ACTIVITY:
Beginning with the line below that contains "After Phe7→Thr/Ile36→Tyr/Leu43→Asn, we" and ending with the line that contains "## Trial 10: Leu43→Ser", retype every line exactly. Pictures are not copied.

DATA SHOWN:

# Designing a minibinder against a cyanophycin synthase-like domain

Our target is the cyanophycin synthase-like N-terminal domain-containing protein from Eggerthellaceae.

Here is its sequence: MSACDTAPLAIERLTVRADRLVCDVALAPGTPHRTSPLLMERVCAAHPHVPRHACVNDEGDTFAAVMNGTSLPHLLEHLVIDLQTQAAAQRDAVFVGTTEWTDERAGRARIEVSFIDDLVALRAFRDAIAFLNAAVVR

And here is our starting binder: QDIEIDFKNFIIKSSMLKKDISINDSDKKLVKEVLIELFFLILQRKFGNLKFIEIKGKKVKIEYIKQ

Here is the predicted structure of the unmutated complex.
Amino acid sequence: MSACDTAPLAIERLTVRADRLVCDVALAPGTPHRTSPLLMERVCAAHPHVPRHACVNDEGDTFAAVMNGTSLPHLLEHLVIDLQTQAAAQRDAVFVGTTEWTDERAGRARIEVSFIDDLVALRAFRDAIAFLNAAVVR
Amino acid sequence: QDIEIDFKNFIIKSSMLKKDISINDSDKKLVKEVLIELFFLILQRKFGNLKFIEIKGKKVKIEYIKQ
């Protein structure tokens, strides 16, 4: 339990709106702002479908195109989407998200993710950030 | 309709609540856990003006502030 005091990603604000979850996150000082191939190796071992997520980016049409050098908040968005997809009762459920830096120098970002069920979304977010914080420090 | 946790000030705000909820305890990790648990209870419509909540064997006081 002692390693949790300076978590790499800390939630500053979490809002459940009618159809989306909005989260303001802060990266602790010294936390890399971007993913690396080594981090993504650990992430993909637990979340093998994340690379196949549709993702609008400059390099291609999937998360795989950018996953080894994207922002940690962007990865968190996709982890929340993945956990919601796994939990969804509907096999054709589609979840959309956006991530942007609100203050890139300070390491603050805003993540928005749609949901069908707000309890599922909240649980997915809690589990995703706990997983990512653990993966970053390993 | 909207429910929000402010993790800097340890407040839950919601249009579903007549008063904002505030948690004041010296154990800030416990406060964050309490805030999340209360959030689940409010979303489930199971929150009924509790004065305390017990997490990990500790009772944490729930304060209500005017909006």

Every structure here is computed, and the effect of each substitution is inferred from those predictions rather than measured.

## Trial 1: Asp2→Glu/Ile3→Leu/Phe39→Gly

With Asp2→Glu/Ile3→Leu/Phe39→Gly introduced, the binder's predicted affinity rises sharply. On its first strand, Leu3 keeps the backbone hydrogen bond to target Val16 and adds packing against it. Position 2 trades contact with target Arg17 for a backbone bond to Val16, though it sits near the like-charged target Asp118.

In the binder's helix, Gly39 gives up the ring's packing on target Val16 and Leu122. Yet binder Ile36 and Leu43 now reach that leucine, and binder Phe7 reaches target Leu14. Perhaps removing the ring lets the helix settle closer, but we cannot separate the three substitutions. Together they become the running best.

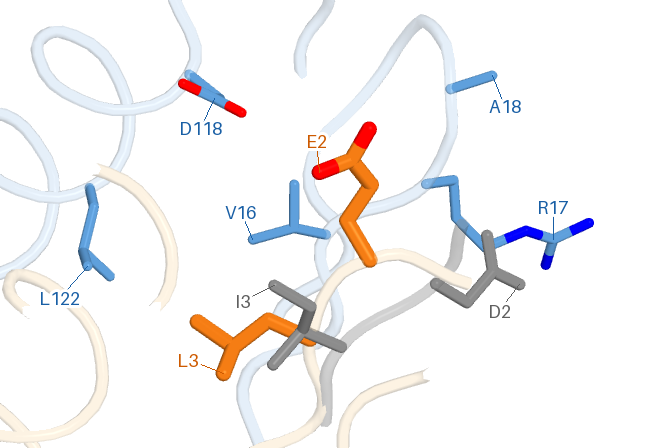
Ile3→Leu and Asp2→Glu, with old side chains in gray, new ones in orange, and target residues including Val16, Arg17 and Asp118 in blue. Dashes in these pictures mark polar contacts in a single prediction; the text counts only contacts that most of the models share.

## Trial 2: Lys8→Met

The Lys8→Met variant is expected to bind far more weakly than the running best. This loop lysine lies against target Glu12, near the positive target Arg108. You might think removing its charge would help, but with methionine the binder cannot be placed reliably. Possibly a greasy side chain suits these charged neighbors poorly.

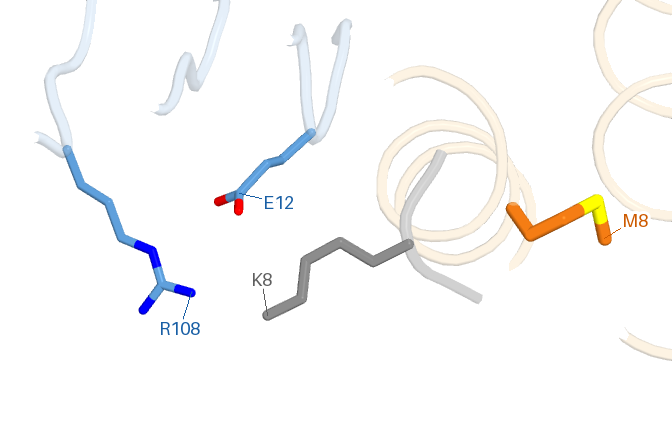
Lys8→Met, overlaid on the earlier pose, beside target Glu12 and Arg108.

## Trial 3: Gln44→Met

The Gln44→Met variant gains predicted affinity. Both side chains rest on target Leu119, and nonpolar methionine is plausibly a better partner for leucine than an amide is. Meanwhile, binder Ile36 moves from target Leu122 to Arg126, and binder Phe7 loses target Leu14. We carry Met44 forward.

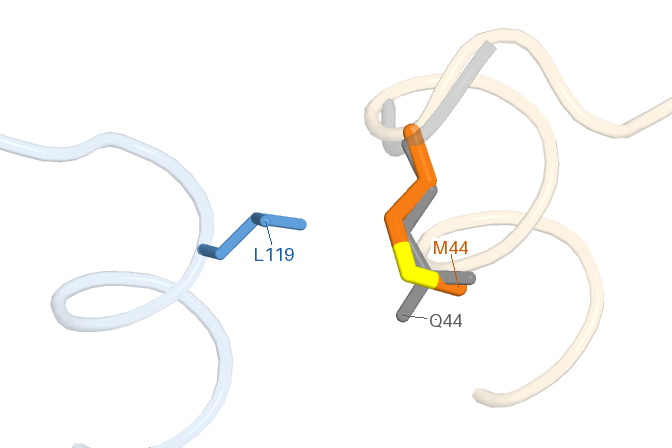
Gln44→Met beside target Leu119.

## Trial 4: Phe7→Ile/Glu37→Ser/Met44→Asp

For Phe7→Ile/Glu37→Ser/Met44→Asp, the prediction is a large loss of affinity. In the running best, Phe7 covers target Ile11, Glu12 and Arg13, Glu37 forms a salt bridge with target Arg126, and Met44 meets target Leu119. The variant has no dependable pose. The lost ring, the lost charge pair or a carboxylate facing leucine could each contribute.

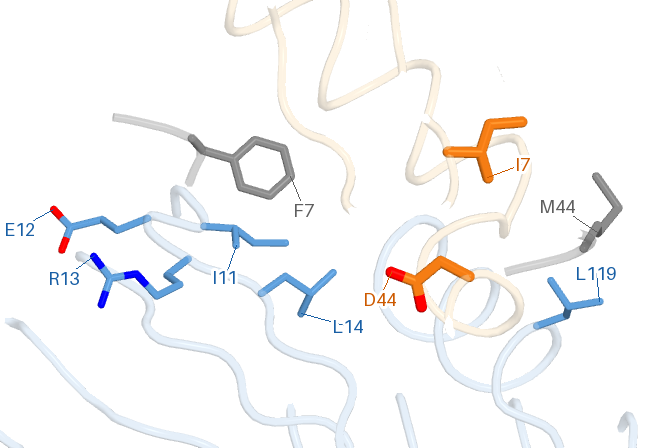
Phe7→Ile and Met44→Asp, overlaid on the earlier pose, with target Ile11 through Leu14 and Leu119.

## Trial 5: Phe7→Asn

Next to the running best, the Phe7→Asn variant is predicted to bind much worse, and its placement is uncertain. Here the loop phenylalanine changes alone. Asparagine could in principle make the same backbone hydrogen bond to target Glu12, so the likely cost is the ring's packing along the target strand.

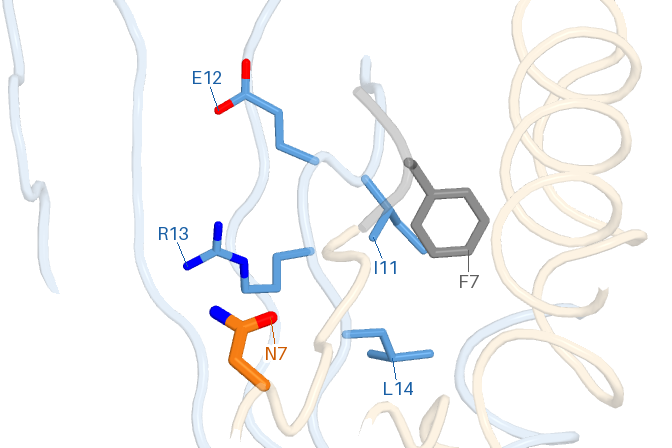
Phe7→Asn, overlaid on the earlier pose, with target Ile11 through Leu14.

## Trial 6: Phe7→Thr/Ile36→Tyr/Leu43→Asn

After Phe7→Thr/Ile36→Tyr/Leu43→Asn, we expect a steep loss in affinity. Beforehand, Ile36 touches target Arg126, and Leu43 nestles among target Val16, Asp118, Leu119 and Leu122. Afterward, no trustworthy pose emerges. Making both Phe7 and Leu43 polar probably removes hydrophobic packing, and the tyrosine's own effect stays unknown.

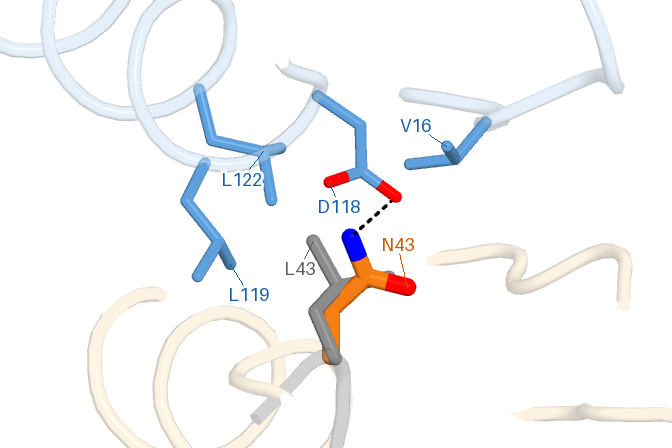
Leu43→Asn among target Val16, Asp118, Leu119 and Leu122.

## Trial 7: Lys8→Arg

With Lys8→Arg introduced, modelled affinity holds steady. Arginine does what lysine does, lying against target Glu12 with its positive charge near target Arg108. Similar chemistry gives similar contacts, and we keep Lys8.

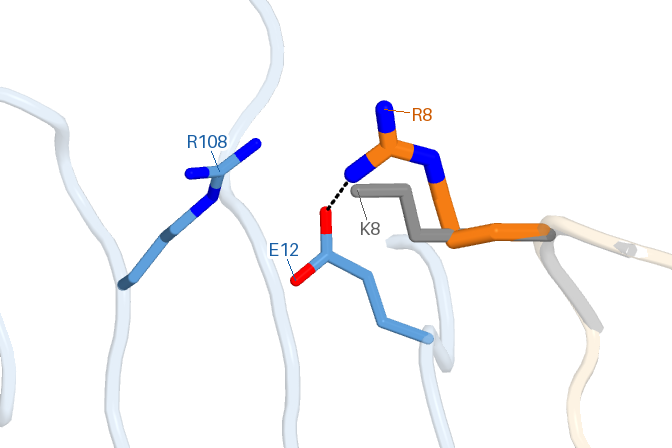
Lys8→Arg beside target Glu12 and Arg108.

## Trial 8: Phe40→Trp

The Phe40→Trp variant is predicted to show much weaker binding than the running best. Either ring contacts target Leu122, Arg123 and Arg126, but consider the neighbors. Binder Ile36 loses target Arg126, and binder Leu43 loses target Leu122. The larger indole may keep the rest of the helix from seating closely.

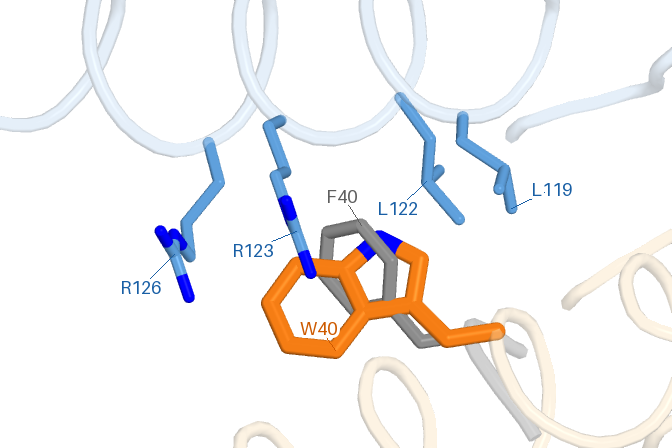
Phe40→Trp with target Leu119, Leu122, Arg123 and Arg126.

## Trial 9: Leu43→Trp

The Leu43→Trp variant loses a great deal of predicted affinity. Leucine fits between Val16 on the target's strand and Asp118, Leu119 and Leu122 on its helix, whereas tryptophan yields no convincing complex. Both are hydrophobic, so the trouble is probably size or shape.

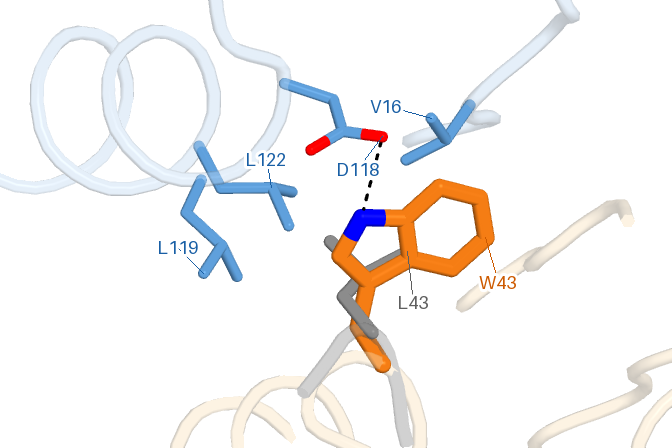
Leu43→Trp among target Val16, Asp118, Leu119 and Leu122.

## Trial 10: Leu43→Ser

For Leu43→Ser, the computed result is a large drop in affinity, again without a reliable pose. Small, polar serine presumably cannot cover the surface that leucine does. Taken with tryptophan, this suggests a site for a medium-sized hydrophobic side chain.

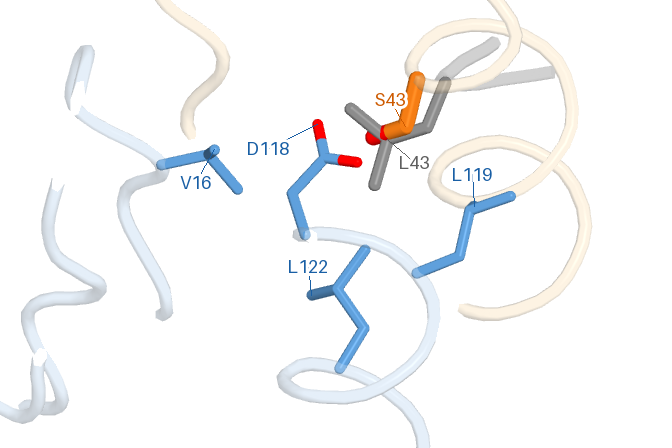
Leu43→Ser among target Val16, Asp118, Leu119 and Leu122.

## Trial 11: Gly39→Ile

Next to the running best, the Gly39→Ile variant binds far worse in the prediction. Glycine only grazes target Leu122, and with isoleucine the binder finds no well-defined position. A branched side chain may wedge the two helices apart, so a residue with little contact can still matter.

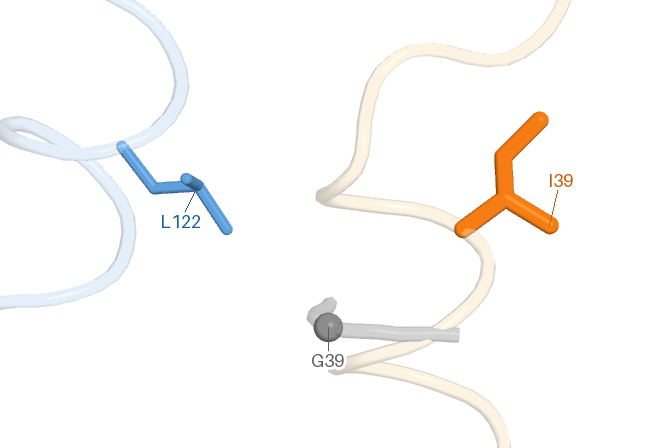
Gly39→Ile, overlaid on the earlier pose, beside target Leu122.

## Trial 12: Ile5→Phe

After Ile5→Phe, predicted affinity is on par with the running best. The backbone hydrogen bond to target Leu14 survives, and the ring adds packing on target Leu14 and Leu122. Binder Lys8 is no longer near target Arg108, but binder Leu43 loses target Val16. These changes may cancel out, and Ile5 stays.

ANSWER SPACE:
After Phe7→Thr/Ile36→Tyr/Leu43→Asn, we expect a steep loss in affinity. Beforehand, Ile36 touches target Arg126, and Leu43 nestles among target Val16, Asp118, Leu119 and Leu122. Afterward, no trustworthy pose emerges. Making both Phe7 and Leu43 polar probably removes hydrophobic packing, and the tyrosine's own effect stays unknown.

Leu43→Asn among target Val16, Asp118, Leu119 and Leu122.

## Trial 7: Lys8→Arg

With Lys8→Arg introduced, modelled affinity holds steady. Arginine does what lysine does, lying against target Glu12 with its positive charge near target Arg108. Similar chemistry gives similar contacts, and we keep Lys8.

Lys8→Arg beside target Glu12 and Arg108.

## Trial 8: Phe40→Trp

The Phe40→Trp variant is predicted to show much weaker binding than the running best. Either ring contacts target Leu122, Arg123 and Arg126, but consider the neighbors. Binder Ile36 loses target Arg126, and binder Leu43 loses target Leu122. The larger indole may keep the rest of the helix from seating closely.

Phe40→Trp with target Leu119, Leu122, Arg123 and Arg126.

## Trial 9: Leu43→Trp

The Leu43→Trp variant loses a great deal of predicted affinity. Leucine fits between Val16 on the target's strand and Asp118, Leu119 and Leu122 on its helix, whereas tryptophan yields no convincing complex. Both are hydrophobic, so the trouble is probably size or shape.

Leu43→Trp among target Val16, Asp118, Leu119 and Leu122.

## Trial 10: Leu43→Ser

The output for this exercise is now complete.